ABOUT THIS TASK: Please report every line in the entries that contains the string "pursuing".

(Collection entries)

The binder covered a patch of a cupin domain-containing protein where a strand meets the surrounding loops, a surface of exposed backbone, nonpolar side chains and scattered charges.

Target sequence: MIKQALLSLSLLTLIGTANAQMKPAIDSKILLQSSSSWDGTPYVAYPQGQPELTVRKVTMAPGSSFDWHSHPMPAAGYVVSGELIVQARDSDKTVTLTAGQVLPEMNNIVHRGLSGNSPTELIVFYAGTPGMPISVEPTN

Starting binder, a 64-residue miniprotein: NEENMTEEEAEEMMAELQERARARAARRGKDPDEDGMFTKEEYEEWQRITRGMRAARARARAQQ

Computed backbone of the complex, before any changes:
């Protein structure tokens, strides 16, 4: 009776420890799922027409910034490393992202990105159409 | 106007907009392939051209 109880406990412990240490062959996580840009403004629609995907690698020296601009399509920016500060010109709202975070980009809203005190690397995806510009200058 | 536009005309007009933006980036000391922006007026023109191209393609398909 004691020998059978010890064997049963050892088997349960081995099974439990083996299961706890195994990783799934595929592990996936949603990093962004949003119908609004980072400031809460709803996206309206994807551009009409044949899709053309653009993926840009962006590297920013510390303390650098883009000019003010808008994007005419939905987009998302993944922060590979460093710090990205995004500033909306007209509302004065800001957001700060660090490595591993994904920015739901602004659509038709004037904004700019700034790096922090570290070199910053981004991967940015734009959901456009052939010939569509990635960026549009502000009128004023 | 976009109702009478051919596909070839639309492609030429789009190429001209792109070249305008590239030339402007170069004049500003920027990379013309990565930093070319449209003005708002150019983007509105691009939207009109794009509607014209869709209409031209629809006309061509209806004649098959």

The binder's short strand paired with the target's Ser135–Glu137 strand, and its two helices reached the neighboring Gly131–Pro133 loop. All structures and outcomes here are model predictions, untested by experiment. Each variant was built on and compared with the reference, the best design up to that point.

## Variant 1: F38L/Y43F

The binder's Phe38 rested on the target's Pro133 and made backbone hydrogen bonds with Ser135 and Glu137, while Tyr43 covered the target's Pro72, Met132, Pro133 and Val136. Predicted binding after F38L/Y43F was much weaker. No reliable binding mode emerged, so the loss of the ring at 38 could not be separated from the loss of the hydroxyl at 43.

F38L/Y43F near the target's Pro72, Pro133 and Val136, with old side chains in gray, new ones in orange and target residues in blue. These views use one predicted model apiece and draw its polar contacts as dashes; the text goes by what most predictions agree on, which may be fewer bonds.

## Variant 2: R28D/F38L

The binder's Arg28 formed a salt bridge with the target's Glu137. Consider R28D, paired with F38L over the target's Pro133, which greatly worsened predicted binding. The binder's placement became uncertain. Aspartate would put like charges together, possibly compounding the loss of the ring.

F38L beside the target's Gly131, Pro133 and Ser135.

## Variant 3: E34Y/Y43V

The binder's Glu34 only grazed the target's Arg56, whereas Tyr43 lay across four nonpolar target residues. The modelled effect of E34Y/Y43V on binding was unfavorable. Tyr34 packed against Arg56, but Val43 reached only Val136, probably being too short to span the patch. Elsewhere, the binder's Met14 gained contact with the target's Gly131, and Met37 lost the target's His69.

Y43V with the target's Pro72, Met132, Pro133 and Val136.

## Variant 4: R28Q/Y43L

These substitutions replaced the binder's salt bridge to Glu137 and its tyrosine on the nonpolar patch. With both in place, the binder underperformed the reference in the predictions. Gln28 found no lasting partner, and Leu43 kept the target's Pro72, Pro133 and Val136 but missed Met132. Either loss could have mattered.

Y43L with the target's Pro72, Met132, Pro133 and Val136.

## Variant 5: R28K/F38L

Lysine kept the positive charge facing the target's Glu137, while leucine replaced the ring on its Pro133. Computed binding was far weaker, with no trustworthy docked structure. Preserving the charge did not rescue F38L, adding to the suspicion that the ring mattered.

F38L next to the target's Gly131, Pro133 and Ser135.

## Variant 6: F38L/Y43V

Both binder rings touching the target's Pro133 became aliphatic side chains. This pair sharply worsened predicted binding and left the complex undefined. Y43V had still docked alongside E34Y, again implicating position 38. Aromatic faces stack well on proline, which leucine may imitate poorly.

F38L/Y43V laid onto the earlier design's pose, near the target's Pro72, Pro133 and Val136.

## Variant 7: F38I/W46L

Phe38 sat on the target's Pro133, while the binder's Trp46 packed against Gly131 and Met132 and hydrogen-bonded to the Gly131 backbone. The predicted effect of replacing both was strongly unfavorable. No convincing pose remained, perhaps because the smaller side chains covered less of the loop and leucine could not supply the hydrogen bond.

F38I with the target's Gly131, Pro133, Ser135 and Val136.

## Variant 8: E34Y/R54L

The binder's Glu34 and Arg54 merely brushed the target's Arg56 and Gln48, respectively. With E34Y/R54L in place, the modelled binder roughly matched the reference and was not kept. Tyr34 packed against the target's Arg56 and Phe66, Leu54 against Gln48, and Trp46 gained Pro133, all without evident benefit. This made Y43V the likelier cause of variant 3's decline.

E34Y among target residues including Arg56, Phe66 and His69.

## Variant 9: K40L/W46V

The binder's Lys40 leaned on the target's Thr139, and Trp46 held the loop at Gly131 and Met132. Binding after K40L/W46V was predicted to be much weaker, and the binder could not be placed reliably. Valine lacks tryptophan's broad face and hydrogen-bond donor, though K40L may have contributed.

...

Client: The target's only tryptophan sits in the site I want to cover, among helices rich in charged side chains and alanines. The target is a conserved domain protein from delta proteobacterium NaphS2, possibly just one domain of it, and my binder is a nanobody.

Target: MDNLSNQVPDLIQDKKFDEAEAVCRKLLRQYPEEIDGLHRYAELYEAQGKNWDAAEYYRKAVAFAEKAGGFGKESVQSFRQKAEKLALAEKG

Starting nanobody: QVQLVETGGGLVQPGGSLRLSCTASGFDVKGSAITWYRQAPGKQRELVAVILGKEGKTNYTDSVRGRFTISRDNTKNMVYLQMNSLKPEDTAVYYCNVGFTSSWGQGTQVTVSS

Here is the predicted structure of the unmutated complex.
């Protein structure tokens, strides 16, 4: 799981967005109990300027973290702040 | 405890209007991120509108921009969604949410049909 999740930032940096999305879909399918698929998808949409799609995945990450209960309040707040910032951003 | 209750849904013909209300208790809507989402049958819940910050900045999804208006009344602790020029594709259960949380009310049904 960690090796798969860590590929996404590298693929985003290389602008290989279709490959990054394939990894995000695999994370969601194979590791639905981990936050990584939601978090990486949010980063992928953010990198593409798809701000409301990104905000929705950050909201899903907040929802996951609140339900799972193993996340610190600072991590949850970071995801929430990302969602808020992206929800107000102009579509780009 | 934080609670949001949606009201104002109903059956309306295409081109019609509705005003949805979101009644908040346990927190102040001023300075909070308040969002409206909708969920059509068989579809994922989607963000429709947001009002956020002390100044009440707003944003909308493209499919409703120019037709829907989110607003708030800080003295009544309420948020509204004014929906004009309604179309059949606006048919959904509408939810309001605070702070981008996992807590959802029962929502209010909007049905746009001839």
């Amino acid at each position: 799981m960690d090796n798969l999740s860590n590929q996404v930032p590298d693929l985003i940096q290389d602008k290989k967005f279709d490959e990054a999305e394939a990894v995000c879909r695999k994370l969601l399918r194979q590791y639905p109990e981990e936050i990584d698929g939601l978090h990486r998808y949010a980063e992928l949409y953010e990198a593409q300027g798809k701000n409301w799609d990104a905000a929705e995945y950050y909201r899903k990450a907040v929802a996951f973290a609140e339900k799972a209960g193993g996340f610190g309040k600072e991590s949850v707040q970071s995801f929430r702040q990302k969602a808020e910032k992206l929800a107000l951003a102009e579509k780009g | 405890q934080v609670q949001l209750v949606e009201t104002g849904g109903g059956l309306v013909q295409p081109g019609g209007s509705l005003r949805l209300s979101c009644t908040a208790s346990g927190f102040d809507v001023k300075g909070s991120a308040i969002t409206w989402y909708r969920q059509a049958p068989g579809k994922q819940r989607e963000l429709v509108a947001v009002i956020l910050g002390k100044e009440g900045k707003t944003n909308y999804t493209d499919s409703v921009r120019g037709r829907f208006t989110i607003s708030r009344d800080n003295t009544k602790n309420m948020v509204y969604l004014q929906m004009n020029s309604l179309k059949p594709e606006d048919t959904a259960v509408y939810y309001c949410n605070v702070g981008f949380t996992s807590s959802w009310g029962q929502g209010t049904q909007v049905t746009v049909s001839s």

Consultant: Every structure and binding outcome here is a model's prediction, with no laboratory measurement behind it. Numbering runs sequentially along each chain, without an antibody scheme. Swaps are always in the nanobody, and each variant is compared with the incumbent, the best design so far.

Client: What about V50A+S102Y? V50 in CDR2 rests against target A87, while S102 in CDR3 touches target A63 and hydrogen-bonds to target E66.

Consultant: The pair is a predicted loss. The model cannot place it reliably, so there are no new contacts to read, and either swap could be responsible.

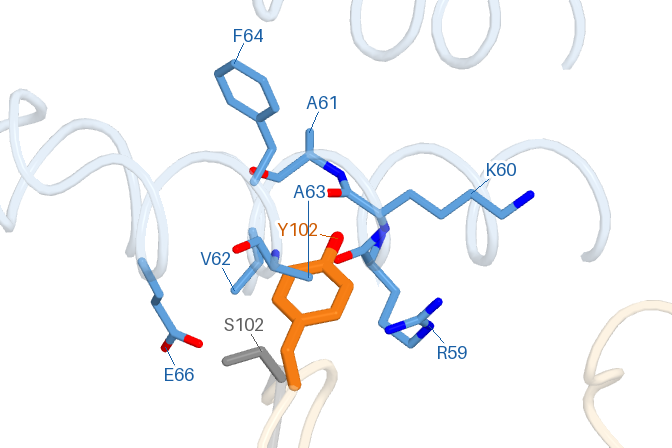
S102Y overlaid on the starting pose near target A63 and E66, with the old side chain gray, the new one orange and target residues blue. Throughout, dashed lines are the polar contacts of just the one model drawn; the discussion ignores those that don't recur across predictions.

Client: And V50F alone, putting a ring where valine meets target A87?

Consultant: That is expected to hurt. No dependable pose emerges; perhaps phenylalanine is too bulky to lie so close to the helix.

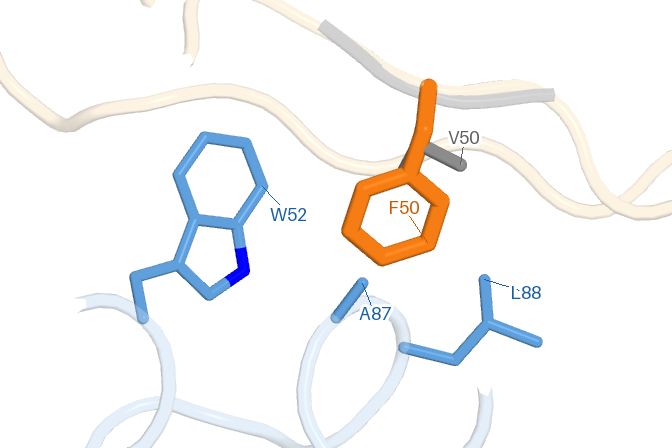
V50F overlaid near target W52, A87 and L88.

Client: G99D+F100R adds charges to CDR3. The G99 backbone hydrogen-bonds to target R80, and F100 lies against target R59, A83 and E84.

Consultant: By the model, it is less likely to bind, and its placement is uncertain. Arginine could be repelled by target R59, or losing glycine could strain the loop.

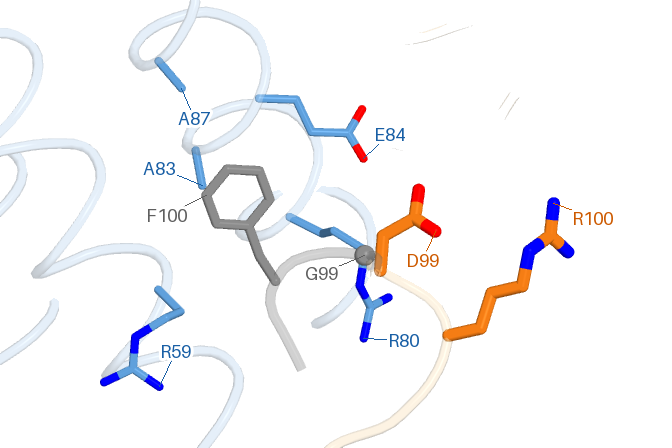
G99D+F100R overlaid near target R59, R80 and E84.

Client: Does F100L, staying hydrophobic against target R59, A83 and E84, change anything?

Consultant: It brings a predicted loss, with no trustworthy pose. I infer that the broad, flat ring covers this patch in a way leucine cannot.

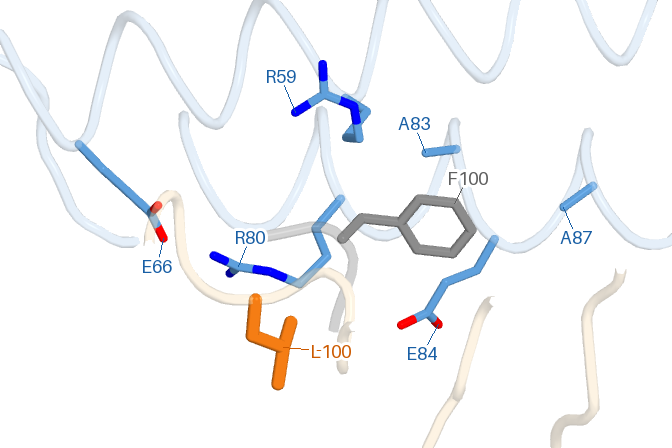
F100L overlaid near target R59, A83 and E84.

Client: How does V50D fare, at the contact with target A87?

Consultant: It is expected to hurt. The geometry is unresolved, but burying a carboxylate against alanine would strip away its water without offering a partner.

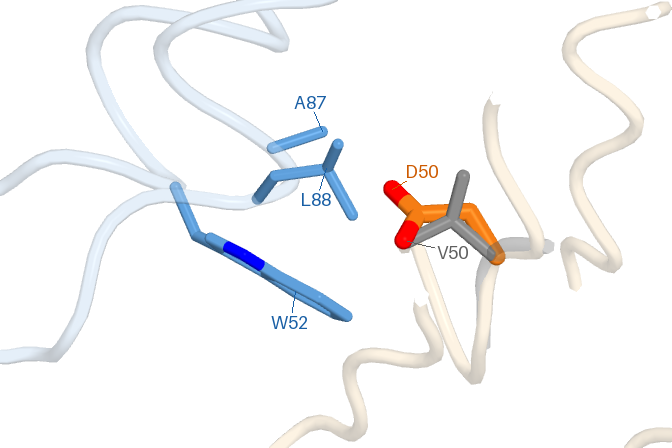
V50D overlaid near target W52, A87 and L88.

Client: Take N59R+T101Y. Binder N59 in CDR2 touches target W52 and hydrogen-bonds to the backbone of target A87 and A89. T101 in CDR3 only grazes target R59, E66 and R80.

---

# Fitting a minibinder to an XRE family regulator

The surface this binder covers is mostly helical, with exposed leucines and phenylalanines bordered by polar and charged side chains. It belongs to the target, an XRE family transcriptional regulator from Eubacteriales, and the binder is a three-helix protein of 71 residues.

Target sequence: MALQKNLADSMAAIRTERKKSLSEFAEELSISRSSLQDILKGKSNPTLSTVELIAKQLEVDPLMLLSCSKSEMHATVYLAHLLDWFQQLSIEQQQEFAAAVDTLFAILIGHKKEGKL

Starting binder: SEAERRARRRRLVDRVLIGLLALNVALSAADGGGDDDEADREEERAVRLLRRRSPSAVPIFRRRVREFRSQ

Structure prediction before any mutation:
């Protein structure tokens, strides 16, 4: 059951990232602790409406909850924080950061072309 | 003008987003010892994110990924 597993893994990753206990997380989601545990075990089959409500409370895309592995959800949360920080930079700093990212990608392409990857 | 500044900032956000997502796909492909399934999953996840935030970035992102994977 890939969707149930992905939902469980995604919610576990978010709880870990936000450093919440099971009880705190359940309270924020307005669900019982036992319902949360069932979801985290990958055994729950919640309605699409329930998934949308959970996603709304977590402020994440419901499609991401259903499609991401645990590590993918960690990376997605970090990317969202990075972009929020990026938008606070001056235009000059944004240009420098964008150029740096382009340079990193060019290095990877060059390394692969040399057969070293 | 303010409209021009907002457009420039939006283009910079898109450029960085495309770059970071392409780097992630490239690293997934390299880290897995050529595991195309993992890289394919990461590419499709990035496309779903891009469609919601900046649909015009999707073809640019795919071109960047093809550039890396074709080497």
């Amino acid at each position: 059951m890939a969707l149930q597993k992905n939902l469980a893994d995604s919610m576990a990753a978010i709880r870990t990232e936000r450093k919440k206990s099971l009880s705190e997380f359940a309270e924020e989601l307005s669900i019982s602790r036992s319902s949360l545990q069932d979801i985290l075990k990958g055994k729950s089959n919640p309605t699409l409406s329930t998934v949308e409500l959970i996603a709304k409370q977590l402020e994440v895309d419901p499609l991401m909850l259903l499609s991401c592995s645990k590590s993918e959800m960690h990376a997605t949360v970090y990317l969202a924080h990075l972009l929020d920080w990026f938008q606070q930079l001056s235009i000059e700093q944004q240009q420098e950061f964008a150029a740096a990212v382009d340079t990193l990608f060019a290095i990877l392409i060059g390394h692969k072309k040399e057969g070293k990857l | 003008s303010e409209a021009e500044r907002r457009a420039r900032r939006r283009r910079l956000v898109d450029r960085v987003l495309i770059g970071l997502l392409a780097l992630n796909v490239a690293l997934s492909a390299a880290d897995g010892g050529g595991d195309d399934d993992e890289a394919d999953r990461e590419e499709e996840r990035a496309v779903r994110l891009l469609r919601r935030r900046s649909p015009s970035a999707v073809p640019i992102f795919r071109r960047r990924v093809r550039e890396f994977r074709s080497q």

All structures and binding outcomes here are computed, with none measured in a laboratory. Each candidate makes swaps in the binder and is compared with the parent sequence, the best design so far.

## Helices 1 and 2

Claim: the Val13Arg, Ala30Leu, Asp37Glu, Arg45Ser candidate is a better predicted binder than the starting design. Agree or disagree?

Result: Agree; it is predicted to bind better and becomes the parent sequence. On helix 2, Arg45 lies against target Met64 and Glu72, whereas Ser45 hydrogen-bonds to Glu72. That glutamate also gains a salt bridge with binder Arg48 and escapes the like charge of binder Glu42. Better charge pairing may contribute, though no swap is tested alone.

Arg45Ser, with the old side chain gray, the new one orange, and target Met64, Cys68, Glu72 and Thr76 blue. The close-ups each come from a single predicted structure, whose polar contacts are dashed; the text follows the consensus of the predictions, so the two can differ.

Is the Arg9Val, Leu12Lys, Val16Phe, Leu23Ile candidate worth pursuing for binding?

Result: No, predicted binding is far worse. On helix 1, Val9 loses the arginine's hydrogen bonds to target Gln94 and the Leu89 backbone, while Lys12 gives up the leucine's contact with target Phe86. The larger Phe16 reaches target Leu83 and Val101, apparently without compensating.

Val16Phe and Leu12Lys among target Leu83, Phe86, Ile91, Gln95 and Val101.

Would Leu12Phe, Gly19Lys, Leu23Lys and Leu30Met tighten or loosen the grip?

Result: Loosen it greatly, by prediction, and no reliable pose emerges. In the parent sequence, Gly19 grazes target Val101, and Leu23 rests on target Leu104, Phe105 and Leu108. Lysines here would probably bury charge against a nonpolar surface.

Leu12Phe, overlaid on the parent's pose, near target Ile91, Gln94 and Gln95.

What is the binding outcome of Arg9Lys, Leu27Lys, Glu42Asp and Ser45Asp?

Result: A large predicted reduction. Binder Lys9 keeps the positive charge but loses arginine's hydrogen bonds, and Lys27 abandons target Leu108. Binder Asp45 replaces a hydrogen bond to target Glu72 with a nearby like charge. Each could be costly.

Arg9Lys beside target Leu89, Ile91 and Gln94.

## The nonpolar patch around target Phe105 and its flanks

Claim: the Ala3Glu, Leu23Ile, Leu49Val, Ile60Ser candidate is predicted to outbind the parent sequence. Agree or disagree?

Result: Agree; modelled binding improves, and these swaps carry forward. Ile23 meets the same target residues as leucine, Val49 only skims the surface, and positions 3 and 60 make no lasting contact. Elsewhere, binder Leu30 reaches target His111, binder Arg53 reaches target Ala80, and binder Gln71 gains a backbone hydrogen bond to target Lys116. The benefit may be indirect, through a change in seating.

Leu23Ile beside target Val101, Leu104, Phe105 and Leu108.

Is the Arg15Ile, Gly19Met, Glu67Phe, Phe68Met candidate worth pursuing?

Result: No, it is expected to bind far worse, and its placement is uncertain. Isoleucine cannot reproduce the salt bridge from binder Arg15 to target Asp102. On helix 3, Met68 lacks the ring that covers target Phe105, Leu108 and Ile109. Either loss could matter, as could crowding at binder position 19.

ANSWER SECTION:
Is the Arg9Val, Leu12Lys, Val16Phe, Leu23Ile candidate worth pursuing for binding?
Is the Arg15Ile, Gly19Met, Glu67Phe, Phe68Met candidate worth pursuing?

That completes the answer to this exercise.